A couple of years ago, I stopped watching Law & Order SVU, in part because of the homeschool fixation of the producers and writers of the series. I almost felt that when "the cellos" kicked in with the suspense music, each time a parent-figure came onscreen, that homeschooling would be part of the story. It wasn't enough that parents-in-general are marginalized by the series -- watch sometime and see who children light up for, who they're shown to be best protected by, who has the kids' best interests at heart (hint: rarely the parents), but that homeschooling parents in particular are bad guys.
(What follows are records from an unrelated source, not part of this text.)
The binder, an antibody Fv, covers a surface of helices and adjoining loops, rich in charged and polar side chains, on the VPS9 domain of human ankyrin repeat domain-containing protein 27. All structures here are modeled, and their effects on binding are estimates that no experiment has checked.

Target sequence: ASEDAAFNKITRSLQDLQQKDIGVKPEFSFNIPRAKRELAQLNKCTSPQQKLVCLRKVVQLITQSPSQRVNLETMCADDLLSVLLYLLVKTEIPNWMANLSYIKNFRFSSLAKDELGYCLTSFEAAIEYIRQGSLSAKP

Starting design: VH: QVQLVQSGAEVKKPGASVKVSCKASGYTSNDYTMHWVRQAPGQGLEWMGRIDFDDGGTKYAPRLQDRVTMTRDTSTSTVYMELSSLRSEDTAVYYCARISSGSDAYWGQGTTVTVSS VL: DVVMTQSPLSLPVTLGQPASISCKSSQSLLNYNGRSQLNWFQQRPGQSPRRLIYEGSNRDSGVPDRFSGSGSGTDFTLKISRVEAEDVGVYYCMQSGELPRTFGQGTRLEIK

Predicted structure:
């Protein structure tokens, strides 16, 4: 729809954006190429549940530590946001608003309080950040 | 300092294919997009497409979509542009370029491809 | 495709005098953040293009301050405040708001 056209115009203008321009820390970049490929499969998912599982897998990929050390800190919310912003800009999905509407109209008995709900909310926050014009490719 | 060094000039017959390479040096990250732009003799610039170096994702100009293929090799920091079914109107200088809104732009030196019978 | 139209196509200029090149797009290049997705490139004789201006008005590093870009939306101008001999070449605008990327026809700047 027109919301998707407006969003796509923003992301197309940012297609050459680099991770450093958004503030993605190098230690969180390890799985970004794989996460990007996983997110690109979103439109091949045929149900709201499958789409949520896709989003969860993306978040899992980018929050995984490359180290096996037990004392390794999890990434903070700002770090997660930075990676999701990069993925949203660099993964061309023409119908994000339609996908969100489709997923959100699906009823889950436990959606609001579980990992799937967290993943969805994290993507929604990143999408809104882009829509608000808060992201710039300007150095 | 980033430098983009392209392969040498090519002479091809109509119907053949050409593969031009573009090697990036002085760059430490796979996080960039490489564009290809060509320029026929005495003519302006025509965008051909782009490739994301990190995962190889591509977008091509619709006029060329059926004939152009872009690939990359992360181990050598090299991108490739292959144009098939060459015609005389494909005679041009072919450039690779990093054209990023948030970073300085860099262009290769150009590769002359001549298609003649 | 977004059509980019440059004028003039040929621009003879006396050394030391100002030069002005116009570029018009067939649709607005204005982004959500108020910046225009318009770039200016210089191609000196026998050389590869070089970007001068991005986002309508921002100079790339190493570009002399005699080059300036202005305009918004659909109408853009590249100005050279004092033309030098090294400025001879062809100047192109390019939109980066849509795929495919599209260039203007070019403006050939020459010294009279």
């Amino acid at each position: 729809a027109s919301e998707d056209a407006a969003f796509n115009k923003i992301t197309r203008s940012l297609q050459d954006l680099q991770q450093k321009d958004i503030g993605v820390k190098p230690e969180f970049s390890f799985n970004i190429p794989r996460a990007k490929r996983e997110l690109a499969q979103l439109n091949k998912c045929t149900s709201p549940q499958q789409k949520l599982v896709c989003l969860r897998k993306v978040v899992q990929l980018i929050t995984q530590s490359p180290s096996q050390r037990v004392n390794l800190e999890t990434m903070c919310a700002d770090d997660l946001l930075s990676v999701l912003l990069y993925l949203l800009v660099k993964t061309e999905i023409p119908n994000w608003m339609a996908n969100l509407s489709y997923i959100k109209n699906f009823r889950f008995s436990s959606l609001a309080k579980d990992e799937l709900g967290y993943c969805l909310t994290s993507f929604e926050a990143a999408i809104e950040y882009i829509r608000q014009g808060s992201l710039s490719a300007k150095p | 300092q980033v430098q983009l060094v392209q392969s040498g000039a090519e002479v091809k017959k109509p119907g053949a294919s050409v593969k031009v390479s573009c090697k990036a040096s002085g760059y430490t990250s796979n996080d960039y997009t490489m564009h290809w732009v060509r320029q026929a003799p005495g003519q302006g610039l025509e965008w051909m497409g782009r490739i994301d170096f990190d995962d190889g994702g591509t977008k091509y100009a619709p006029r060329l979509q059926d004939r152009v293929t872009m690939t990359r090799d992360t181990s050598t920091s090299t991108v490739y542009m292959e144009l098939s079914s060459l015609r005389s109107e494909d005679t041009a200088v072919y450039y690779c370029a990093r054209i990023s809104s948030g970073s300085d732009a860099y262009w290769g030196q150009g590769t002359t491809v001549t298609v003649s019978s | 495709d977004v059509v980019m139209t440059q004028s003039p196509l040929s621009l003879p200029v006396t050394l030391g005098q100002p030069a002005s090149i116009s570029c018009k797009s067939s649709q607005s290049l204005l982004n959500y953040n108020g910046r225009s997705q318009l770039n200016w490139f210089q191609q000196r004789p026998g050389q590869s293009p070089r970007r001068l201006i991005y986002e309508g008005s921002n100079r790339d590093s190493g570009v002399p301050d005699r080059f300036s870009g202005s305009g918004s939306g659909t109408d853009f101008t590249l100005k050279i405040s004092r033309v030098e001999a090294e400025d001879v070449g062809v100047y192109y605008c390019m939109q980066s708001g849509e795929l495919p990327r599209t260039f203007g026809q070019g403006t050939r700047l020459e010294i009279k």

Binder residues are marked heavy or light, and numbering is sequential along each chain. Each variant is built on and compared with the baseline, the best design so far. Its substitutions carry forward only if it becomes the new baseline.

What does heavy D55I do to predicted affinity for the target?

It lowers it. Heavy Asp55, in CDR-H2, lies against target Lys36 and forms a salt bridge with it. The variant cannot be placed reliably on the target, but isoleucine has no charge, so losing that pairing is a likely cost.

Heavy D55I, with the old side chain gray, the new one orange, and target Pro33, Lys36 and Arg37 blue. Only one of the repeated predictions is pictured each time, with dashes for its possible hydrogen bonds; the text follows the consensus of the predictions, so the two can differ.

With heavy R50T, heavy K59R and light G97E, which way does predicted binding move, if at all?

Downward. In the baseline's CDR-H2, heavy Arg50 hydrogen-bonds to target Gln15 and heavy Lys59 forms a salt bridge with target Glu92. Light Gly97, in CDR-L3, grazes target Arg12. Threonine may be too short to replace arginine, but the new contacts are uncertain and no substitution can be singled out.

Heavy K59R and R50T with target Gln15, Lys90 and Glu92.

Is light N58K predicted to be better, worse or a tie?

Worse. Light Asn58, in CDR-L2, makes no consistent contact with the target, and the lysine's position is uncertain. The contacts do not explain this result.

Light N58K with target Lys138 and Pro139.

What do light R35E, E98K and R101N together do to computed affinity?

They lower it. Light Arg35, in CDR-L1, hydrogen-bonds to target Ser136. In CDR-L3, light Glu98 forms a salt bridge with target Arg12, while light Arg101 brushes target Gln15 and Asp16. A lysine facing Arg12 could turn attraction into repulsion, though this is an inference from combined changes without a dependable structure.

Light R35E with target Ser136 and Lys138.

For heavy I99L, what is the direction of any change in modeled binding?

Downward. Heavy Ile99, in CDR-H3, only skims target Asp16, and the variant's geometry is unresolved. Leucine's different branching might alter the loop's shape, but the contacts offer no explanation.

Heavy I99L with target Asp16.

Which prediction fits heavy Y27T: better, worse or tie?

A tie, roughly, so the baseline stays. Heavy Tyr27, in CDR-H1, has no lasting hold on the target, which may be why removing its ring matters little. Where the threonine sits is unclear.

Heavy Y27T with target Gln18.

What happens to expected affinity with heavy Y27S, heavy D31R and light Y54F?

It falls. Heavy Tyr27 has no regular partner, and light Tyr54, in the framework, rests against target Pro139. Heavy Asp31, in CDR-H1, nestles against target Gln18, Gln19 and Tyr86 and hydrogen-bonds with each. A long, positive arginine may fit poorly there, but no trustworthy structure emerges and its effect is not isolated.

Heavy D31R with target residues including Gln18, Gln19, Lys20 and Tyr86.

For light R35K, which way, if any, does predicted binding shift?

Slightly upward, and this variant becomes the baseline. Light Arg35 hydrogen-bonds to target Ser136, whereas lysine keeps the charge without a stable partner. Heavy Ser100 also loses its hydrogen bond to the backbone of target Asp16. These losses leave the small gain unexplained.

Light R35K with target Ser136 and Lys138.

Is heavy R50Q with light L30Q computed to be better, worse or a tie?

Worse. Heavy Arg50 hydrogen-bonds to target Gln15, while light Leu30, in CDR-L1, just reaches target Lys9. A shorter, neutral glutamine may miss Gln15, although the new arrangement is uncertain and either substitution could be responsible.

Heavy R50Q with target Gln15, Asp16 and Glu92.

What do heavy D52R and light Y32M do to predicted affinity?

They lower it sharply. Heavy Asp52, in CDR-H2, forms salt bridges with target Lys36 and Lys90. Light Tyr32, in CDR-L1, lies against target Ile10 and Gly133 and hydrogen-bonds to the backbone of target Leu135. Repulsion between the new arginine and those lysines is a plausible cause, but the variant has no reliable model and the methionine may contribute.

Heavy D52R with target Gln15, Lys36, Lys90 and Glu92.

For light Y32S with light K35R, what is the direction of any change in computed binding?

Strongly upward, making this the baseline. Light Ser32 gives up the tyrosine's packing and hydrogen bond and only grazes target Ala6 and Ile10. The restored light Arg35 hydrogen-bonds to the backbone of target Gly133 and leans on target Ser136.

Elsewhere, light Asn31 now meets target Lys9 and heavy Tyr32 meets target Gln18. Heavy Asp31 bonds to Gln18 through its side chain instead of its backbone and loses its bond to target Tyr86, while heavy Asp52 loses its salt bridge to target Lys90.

When a series reaches that level of predictability, the theme is a cliché.
Yes, the crimes of murder and molestation of children happen disproportionally in families, but just because that's where the crimes usually happen doesn't mean that most parents commit such crimes. After a while, I had enough of Law & Order's viewpoint and stopped spending any time with Olivia and Elliot.
I have not yet stopped watching Law & Order Criminal Intent, but if this series goes the way of SVU, then Mr. D'Onofrio will have to complete the show's final season without this viewer. Tonight's episode has the homeschooled grad as a political radical, indoctrinated by his single-mother who herself was a '70s counterculture criminal with explosive tendencies. (and I just noticed my kids and I don't have matching wrist tattoos with Korean letters -- have to get on that) I can tell you, from personal experience, that even kids who graduate from day schools can be strongly influenced by their parents' opinions.
As I've said before, I'd like to see the Law & Order writers feature an observant homeschooled kid who helps solve the crime because she wasn't cooped up in school. With all the good PR that homeschooling gets, there should be at least one homeschooling family in the nation with a good enough rep to be used on a prime time show as a model for common sense.